Outside again, ads for having your photograph taken. You can be "iconic"! You can partake in a "cultural" moment! You can buy something "more than just a photo"! Inside the gift shop, I caught sight of yet another camera, like the ones on polls throughout the cemetery. Cyclops with an eye on you and you and you. Another sign indicated that bad karma comes to those who steal. Who was not stealing?
Tuesday, June 30, 2026
First impressions
Her name rhymes with Michaela. She moved to Washington State a year ago to be with her daughter and grandchild, after years of working at Christian school here. But she's back, circling the "heart" (or cul-de-sac) at the top of the cemetery. We'd agreed once that our first impressions of one another were poor, I in my "Make Racism Wrong Again" hat, which from a distance could be confused for what it parodied, and she in her Christian themed shirts. "What's going on around here?" she asked me in her high, but not soft, voice. "The vibe is bad! And where's Scott?" I told her about the trees, the bushes, the missing cats, the missing men, the untended scars on the landscape. She yelled. "But S's wife is here," she said, meaning his late wife's grave. "He comes very early to visit her," I said, so I don't see him. She saw rhinoceros beetles the other day, dead but; Makoa says they've attacked the palms. (Without the lines of palms this place would really have a bad vibe.) There's some guy who comes and injects one of the trees, I noted, but only one it seems.

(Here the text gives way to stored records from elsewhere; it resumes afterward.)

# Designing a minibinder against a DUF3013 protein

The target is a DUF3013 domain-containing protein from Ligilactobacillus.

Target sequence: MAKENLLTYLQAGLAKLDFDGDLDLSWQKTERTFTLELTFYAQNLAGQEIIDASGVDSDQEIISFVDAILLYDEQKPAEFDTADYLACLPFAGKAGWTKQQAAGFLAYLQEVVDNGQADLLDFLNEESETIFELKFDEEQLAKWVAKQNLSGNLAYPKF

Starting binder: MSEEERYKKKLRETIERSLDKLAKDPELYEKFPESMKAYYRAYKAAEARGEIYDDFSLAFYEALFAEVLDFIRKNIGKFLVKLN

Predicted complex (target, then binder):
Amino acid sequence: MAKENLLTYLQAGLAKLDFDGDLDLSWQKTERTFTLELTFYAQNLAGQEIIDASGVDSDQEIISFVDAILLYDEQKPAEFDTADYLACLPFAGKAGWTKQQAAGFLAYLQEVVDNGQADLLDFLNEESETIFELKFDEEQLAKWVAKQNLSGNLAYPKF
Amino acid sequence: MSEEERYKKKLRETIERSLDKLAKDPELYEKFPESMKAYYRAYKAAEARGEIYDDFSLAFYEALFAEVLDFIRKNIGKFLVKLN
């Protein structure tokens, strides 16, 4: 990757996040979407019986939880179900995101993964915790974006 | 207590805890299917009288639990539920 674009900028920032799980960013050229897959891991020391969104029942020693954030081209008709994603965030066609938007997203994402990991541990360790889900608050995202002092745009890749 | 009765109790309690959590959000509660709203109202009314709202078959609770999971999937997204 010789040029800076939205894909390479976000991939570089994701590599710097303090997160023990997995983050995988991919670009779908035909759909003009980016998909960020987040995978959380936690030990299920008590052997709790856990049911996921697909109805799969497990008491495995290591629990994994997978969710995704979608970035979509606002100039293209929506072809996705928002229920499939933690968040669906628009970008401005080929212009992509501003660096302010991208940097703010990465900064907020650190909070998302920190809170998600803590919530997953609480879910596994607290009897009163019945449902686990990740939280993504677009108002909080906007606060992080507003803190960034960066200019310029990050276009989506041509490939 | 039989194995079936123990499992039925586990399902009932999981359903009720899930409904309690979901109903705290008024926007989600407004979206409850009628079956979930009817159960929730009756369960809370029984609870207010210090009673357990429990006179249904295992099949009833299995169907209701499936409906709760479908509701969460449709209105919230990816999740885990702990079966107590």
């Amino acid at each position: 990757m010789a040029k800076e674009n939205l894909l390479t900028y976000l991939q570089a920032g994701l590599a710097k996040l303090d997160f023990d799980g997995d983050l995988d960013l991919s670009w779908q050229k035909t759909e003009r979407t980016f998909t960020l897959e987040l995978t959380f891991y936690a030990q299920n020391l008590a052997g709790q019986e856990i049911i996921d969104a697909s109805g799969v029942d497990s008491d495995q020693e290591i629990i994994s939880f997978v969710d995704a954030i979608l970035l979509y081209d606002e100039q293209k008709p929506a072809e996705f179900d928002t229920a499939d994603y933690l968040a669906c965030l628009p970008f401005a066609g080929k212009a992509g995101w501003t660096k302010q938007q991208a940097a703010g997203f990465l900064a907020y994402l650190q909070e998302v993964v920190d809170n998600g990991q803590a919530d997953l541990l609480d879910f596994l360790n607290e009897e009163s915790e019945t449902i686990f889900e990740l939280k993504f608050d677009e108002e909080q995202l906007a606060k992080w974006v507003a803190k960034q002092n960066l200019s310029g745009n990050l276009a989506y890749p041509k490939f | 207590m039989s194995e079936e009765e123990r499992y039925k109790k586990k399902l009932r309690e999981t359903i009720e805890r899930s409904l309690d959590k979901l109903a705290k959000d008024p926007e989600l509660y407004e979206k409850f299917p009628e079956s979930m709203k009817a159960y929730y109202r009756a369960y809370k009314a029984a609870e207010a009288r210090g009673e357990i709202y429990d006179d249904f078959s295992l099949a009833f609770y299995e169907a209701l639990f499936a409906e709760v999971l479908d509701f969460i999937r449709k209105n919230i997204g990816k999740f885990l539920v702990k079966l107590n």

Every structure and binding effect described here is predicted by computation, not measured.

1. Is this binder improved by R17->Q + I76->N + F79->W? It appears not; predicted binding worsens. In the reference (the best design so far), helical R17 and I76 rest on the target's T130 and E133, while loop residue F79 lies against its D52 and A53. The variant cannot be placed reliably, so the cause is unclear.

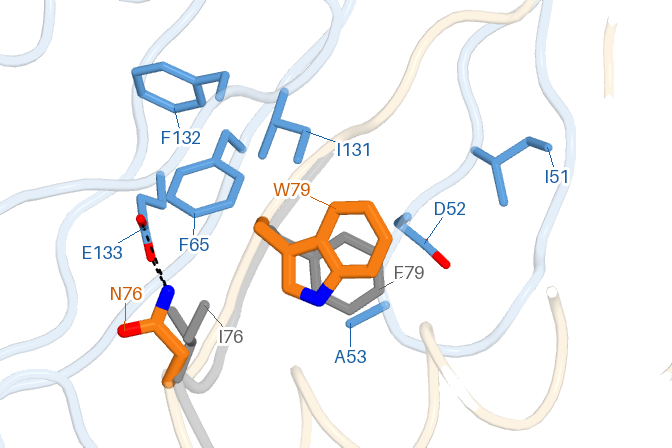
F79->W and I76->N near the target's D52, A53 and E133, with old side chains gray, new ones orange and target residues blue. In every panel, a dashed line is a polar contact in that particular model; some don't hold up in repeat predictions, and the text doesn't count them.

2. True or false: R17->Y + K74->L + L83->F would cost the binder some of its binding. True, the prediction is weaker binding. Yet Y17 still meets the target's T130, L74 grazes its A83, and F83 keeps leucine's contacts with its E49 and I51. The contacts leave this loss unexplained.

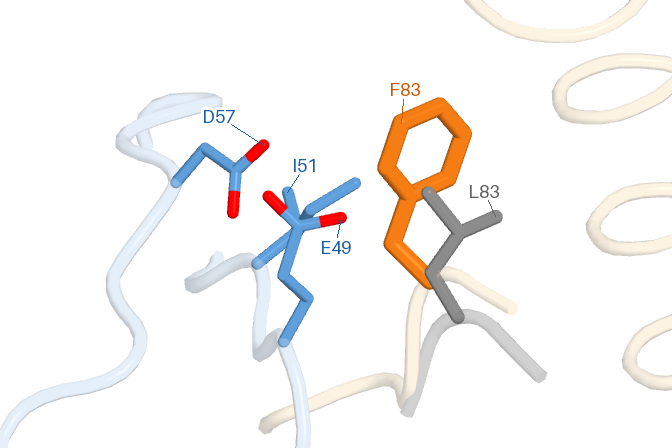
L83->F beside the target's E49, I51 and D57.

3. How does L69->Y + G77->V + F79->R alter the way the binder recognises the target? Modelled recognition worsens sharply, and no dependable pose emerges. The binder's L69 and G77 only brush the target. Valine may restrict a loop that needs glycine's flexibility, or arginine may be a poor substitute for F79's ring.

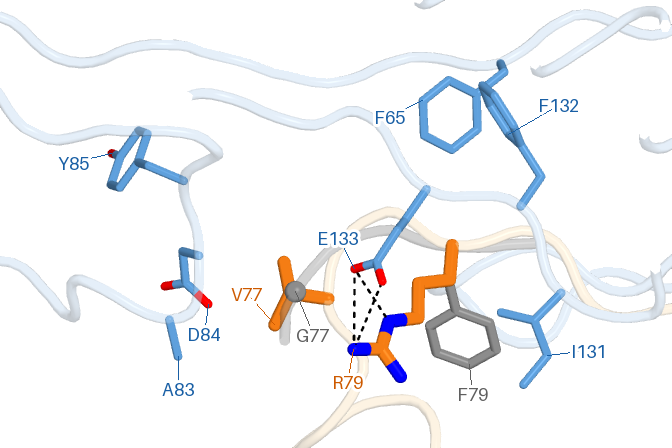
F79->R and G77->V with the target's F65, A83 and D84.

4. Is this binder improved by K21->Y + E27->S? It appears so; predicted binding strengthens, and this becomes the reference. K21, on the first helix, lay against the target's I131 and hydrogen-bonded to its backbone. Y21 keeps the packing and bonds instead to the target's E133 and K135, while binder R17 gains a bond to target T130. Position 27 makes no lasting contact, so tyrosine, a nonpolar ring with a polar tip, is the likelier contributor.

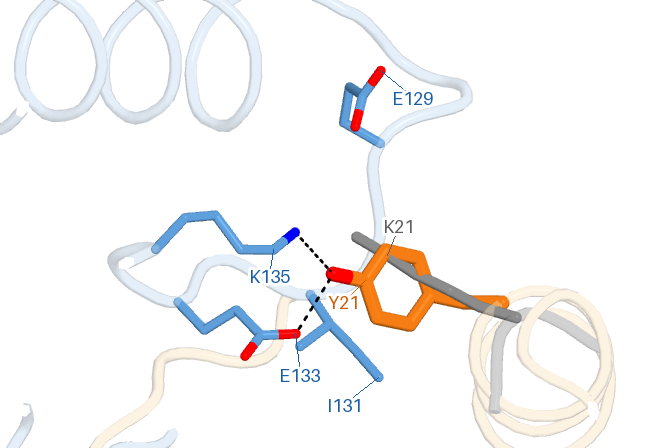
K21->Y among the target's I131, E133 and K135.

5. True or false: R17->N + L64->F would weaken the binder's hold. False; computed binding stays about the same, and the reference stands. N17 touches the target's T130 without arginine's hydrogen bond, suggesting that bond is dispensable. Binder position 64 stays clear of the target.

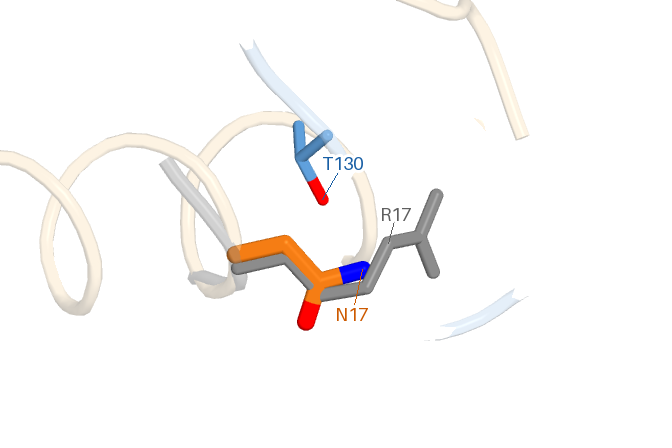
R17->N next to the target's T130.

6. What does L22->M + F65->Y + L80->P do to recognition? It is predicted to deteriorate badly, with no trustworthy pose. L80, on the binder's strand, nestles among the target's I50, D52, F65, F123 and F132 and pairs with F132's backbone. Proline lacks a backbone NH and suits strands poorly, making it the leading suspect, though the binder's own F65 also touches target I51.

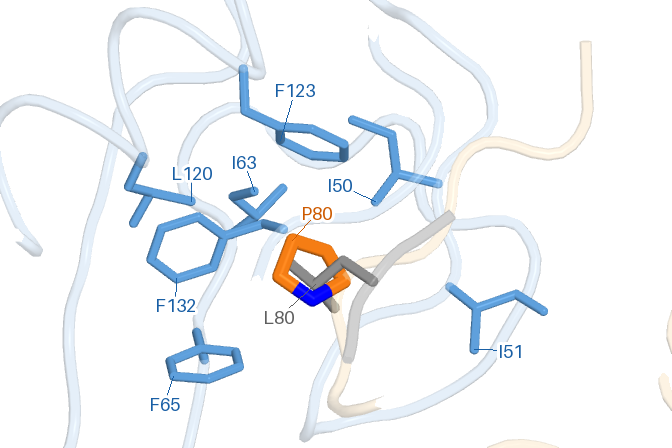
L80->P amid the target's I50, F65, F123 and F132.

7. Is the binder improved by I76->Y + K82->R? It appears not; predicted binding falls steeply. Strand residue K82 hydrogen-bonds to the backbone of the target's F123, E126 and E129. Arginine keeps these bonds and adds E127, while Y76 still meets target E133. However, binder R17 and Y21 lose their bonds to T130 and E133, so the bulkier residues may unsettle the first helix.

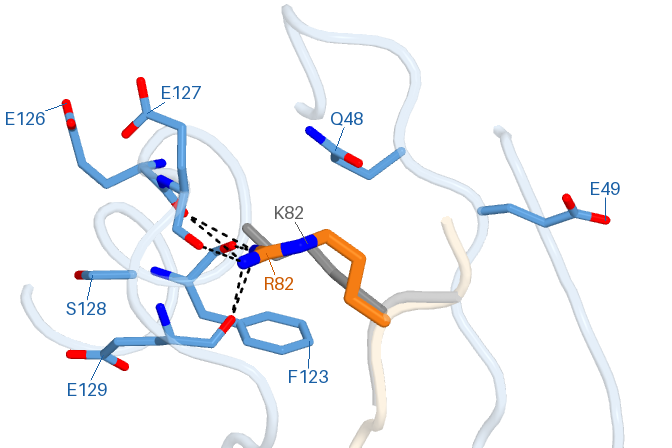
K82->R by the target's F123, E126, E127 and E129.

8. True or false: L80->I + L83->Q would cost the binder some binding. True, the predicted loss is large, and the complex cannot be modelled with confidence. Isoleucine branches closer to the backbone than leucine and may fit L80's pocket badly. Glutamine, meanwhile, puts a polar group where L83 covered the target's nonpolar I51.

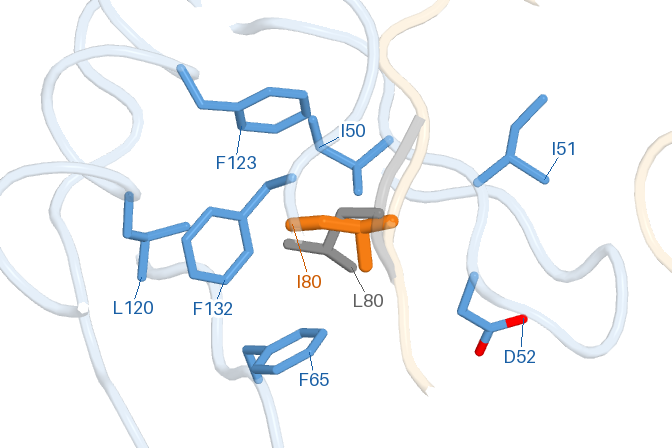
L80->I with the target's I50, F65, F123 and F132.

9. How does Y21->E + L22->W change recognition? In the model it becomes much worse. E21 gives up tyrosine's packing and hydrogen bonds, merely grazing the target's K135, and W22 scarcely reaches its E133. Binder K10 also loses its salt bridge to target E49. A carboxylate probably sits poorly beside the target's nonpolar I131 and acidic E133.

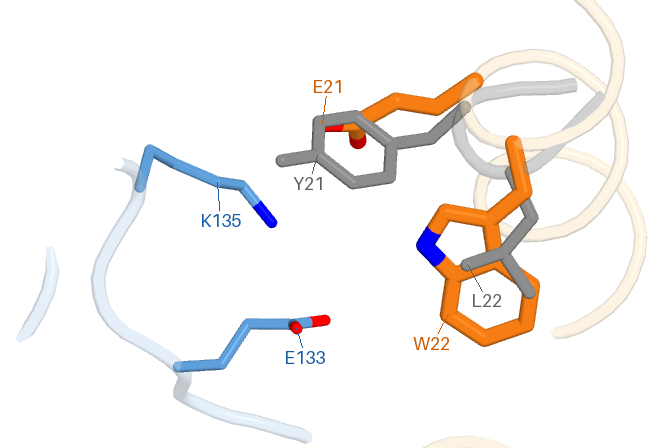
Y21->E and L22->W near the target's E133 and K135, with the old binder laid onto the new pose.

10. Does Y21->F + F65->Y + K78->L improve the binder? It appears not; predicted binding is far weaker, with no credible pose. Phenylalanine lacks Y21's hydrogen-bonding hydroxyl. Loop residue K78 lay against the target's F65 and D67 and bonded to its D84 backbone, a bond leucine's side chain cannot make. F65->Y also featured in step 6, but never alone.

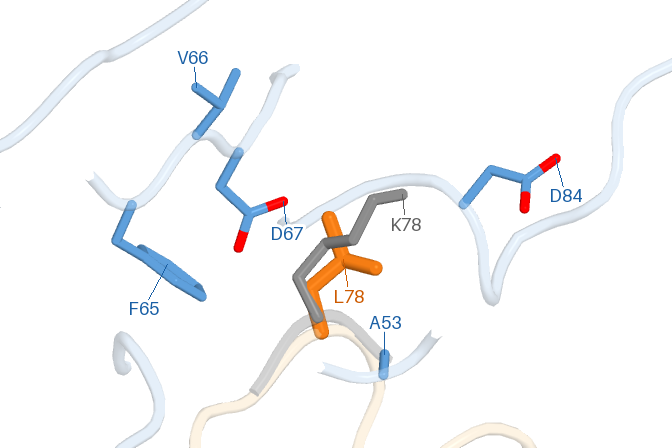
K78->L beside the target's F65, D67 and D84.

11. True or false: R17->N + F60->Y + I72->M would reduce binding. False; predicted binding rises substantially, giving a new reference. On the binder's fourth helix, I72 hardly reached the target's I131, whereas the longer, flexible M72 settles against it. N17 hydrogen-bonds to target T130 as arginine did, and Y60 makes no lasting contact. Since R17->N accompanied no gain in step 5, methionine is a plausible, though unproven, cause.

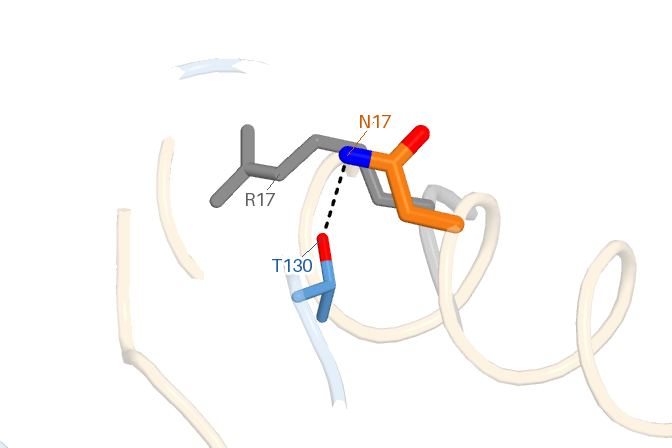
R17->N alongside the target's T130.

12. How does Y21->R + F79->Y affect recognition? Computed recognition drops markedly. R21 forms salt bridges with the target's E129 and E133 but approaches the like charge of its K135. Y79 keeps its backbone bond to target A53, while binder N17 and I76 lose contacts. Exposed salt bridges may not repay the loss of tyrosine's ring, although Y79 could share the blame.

She misses this place. The image is in her mind at all times. She can't imagine being a grandmother, but she is. When she's here, she walks many times up and down the last hill. After Ola and Makoa come up the hill, she reaches out to give Ola a hug. She'd given him a present when his baby was coming, but she gave it to the wrong guy.
We peel off, but she comes down hill after us, apologizing for saying "you've got to get rid of that cap!" No harm. She walks with us again as far as her late ex-husband's grave on the hill where an American flag flutters. There's a long story there, but clearly her visit isn't one of anger but of a more loving remembrance. Lilith and I walk toward the exit, just past where four cats lie under a gator to avoid the ever hotter sun.
Friday, June 26, 2026
The American dream
I took a nice photo of Lilith with him the other day; she jumped up onto his cart to get his attention (and mine). At the back of his cart is an upside down broom and a row of flags of different colors. He's the worker who sets down flags before the graves are dug. A young man with a long tattoo down one arm, an earring in one ear. I see him either leaning over to put them down or zooming around not-quite-recklessly on his gator. Yesterday, we met at the back of the cemetery, where the large water feature makes the sounds of running water and revving machines. He asked where I live, and I pointed north toward the townhouses on the other side of `Ahuimanu School. "May I ask how much it costs to rent one?" he asked. "A lot," I said, only later telling him that a three bedroom went for over $3,000 a month. I told him that my kids have to pay nearly everything they make in rent in Seattle and Virginia. Then he asked about mortgages, how much the townhouses cost to buy. I told him that we paid off our mortgage after my mother died. We'd paid under $200K in 2001, but they're now going for well over $700K. He said his dream is to own a place.
The other day I took a photograph of a man wearing a shirt that read, in modified cursive, PRIVILEGE. As if growing through the top of his cap, a pole wore a Hawai`i state flag.